#### SUPPLIED RECORDS
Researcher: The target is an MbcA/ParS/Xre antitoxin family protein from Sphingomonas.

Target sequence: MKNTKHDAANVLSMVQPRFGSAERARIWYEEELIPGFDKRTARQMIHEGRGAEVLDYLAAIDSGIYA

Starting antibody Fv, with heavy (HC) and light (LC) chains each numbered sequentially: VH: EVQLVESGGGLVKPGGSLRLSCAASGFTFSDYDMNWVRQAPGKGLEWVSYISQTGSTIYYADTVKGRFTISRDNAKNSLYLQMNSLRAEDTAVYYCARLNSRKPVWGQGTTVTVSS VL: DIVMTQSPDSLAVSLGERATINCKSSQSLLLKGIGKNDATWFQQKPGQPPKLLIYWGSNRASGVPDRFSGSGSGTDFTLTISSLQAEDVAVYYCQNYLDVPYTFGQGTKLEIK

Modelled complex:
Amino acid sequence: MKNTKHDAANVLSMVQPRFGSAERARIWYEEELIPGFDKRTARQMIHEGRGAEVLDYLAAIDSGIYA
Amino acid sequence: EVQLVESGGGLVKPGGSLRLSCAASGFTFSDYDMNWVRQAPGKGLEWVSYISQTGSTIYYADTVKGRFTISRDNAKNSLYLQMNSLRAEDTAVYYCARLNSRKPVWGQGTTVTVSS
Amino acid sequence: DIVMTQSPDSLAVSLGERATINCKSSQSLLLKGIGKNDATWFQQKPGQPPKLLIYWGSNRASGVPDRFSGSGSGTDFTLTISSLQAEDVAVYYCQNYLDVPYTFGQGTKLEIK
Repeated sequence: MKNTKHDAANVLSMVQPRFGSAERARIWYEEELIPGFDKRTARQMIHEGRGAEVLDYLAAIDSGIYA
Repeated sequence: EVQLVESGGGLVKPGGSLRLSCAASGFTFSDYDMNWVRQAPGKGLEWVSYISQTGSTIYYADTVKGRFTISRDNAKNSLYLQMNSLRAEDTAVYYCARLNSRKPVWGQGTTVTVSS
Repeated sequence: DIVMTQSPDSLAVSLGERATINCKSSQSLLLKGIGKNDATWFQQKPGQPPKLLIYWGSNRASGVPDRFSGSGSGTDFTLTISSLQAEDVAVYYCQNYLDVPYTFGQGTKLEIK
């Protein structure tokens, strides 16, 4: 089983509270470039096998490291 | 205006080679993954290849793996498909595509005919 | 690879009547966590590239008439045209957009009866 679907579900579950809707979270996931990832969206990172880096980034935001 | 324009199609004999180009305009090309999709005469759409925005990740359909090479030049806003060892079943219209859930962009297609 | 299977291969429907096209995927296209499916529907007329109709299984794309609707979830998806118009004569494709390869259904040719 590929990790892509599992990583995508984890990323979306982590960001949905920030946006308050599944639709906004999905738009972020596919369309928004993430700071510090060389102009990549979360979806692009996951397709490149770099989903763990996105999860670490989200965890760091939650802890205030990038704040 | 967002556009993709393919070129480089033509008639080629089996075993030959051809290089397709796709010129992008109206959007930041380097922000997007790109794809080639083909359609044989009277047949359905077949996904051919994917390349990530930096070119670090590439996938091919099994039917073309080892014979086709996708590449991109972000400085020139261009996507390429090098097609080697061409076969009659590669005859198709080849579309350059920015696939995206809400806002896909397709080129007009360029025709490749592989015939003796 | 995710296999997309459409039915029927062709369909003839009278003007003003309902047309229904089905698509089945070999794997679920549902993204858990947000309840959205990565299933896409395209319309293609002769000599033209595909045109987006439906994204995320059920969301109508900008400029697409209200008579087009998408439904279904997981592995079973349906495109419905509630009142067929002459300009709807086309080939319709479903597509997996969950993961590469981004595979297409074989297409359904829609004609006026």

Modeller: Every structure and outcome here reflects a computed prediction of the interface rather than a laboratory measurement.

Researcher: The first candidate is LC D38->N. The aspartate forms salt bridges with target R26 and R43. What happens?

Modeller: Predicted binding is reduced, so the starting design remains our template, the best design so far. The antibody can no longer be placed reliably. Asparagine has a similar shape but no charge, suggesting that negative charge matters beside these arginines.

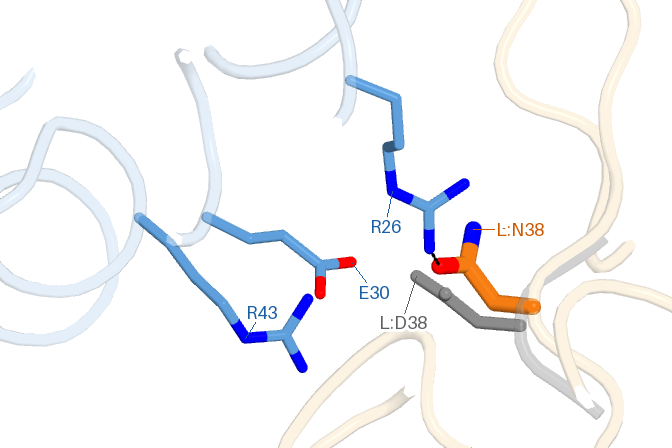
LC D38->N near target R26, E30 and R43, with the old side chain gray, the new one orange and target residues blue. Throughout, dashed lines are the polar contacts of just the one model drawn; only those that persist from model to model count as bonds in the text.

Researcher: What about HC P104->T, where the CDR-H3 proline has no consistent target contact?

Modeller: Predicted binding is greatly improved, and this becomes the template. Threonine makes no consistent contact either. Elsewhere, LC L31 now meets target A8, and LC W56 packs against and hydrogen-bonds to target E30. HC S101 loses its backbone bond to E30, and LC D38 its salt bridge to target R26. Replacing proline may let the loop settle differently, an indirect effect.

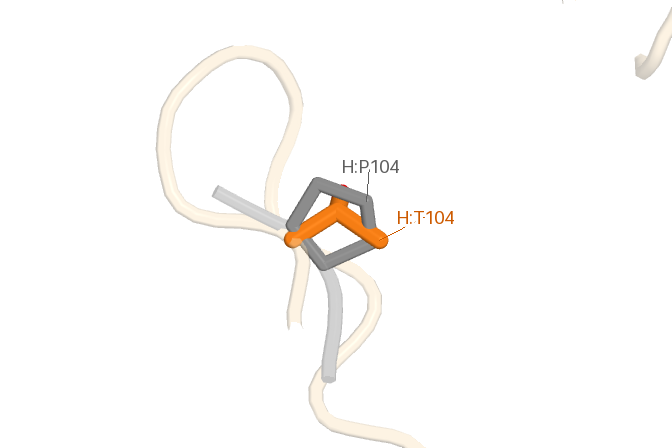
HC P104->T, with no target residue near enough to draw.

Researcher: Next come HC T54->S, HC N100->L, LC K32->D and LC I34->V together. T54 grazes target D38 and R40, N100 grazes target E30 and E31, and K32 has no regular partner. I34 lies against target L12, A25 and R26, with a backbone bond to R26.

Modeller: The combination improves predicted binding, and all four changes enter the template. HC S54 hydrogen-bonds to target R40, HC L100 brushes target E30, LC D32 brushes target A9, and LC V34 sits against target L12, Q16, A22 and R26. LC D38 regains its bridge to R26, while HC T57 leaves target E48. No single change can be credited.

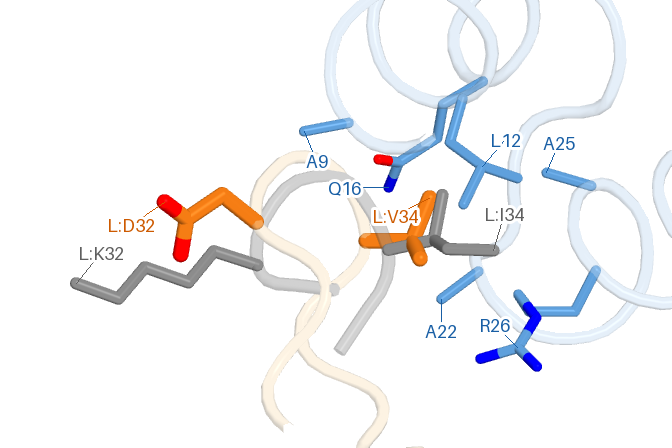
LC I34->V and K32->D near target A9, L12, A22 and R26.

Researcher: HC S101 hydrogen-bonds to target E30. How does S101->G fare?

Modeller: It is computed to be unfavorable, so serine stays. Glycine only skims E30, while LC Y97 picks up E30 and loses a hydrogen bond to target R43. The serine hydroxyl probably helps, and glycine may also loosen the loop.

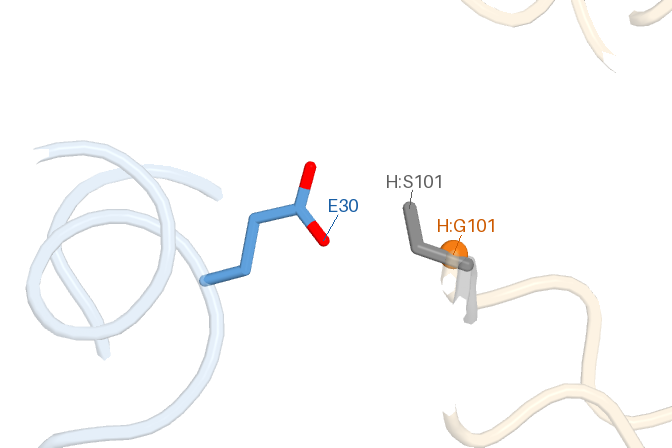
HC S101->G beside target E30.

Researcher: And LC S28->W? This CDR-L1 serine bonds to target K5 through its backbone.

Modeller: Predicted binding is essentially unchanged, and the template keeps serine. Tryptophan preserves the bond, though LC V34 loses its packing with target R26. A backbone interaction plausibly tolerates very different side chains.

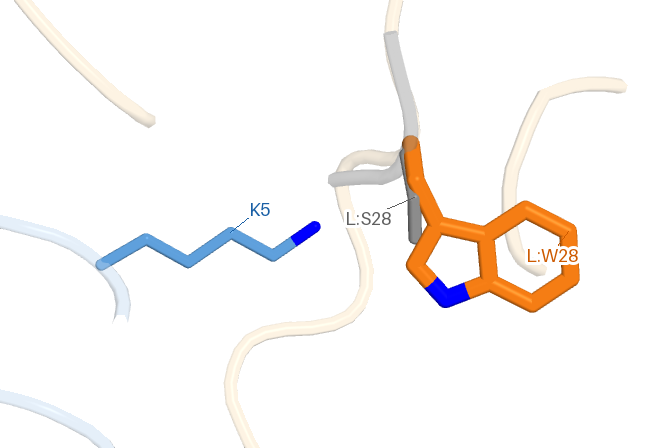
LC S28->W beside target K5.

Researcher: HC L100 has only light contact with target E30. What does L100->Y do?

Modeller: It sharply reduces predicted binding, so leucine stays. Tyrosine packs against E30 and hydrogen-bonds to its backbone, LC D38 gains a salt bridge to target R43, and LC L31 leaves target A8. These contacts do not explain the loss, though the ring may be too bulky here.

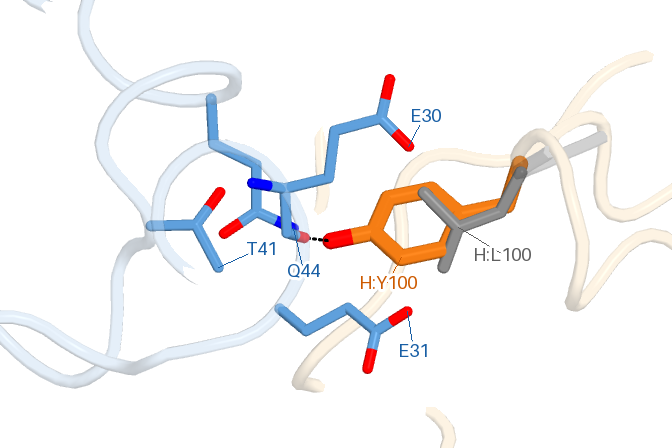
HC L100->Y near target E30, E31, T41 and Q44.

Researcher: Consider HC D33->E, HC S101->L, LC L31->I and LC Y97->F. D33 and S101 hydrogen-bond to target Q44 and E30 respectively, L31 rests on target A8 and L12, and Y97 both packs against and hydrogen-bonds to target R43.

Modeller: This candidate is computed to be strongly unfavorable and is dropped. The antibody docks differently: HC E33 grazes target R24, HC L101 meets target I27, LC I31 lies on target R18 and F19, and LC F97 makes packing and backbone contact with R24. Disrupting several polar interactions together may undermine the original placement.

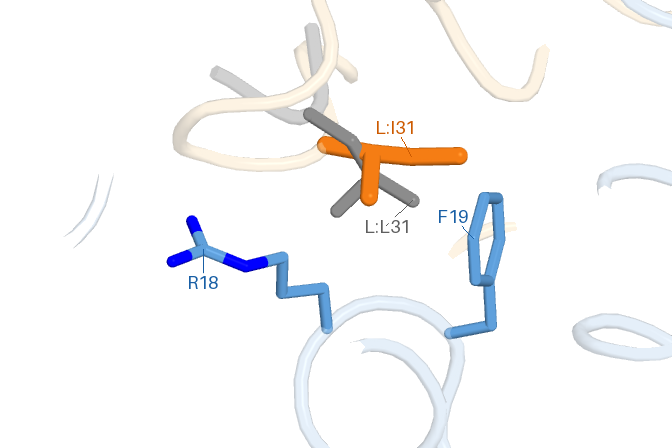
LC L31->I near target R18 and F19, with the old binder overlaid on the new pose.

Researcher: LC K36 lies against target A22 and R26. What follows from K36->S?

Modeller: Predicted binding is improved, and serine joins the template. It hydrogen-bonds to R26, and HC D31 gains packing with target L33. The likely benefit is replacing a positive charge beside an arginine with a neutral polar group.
########
TASK PROMPT:
Above are the records; copy each line from them that includes the string "loses".

SOLUTION FOR THIS EXERCISE:
Modeller: Predicted binding is greatly improved, and this becomes the template. Threonine makes no consistent contact either. Elsewhere, LC L31 now meets target A8, and LC W56 packs against and hydrogen-bonds to target E30. HC S101 loses its backbone bond to E30, and LC D38 its salt bridge to target R26. Replacing proline may let the loop settle differently, an indirect effect.
Modeller: It is computed to be unfavorable, so serine stays. Glycine only skims E30, while LC Y97 picks up E30 and loses a hydrogen bond to target R43. The serine hydroxyl probably helps, and glycine may also loosen the loop.
Modeller: Predicted binding is essentially unchanged, and the template keeps serine. Tryptophan preserves the bond, though LC V34 loses its packing with target R26. A backbone interaction plausibly tolerates very different side chains.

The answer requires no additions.